What to work on: Wherever the word "ranks" occurs in the listing, copy the whole line.
═════ Material supplied ═════
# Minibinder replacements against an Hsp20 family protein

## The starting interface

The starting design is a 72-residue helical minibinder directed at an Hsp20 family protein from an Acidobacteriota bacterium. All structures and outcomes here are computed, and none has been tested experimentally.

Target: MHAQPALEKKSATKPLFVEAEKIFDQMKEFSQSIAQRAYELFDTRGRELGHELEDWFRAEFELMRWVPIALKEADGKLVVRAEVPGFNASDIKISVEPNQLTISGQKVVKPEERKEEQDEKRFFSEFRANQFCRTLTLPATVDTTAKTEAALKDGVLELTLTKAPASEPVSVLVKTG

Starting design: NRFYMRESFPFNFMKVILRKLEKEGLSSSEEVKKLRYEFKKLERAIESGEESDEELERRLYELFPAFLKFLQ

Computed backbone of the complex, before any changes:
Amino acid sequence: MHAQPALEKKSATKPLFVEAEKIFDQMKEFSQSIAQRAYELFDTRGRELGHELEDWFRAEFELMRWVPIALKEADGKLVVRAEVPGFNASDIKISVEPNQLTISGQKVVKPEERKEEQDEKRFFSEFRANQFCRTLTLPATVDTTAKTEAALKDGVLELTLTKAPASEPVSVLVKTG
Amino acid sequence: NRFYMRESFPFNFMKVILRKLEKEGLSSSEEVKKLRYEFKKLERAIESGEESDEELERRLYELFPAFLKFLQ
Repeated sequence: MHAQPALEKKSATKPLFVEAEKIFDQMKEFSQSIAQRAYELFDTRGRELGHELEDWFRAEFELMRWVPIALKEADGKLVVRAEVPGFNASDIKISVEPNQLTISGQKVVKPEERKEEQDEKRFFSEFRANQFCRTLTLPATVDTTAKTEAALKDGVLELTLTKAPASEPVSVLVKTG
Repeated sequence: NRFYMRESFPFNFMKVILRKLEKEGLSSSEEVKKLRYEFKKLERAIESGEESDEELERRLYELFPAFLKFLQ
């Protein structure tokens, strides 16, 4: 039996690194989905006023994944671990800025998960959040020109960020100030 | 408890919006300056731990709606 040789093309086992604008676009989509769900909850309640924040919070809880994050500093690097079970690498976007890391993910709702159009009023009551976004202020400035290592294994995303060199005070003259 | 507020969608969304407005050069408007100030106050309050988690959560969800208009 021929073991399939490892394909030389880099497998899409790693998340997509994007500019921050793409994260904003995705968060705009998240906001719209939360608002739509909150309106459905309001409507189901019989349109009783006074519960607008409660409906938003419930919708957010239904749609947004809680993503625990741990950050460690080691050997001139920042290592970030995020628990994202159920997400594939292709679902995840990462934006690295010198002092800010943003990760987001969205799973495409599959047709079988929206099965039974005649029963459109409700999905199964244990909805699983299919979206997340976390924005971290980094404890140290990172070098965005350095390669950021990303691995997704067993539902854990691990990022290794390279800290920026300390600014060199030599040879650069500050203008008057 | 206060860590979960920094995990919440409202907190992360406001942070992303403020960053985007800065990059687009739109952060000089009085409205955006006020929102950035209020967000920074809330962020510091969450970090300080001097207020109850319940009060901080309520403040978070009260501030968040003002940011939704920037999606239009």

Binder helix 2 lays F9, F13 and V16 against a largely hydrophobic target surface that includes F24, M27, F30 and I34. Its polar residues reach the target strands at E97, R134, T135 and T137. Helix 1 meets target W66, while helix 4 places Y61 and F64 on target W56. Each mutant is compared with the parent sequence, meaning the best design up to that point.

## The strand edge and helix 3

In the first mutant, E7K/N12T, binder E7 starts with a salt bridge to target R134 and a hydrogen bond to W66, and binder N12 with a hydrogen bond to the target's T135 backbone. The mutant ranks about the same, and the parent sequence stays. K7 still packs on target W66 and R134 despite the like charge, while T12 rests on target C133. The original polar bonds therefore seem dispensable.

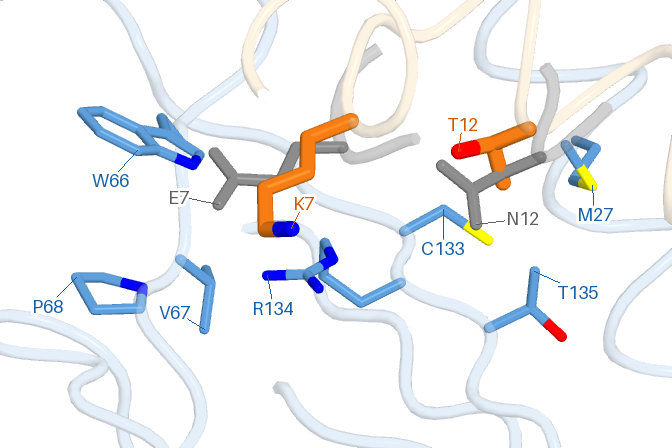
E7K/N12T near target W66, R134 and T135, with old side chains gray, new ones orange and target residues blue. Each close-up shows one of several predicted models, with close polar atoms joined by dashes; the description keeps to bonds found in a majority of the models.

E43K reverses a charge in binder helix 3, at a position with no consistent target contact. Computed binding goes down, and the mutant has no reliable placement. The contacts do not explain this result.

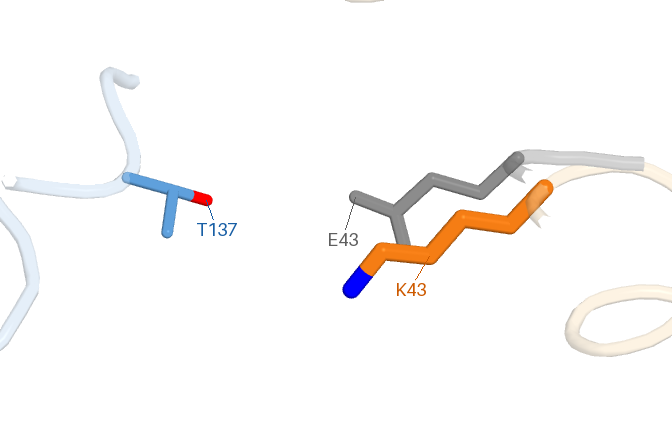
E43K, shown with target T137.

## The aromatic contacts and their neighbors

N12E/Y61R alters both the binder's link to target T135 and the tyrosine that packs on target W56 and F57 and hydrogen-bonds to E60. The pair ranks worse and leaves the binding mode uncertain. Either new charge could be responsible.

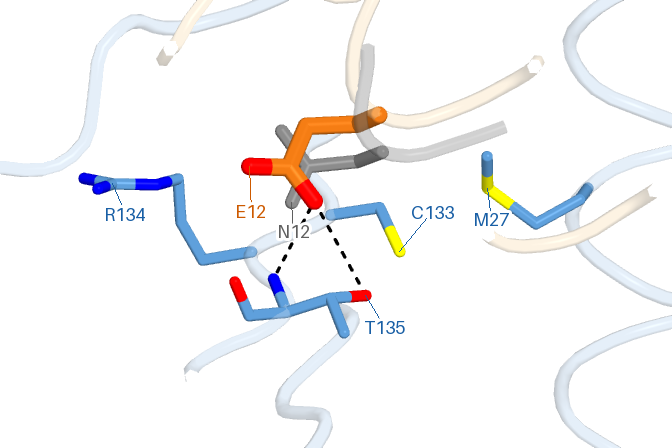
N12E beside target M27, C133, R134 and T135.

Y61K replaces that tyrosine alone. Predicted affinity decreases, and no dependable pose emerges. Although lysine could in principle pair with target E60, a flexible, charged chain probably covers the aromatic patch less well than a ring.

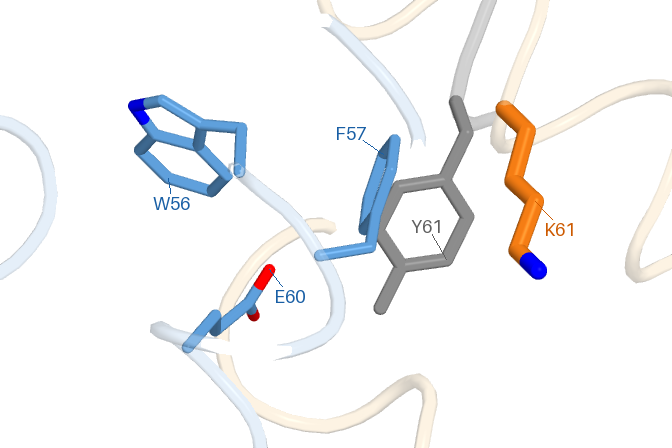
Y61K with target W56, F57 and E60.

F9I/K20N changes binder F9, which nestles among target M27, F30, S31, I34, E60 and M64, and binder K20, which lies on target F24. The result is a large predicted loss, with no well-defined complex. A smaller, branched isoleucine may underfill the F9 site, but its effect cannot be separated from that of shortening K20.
═════
Expected output:
In the first mutant, E7K/N12T, binder E7 starts with a salt bridge to target R134 and a hydrogen bond to W66, and binder N12 with a hydrogen bond to the target's T135 backbone. The mutant ranks about the same, and the parent sequence stays. K7 still packs on target W66 and R134 despite the like charge, while T12 rests on target C133. The original polar bonds therefore seem dispensable.
N12E/Y61R alters both the binder's link to target T135 and the tyrosine that packs on target W56 and F57 and hydrogen-bonds to E60. The pair ranks worse and leaves the binding mode uncertain. Either new charge could be responsible.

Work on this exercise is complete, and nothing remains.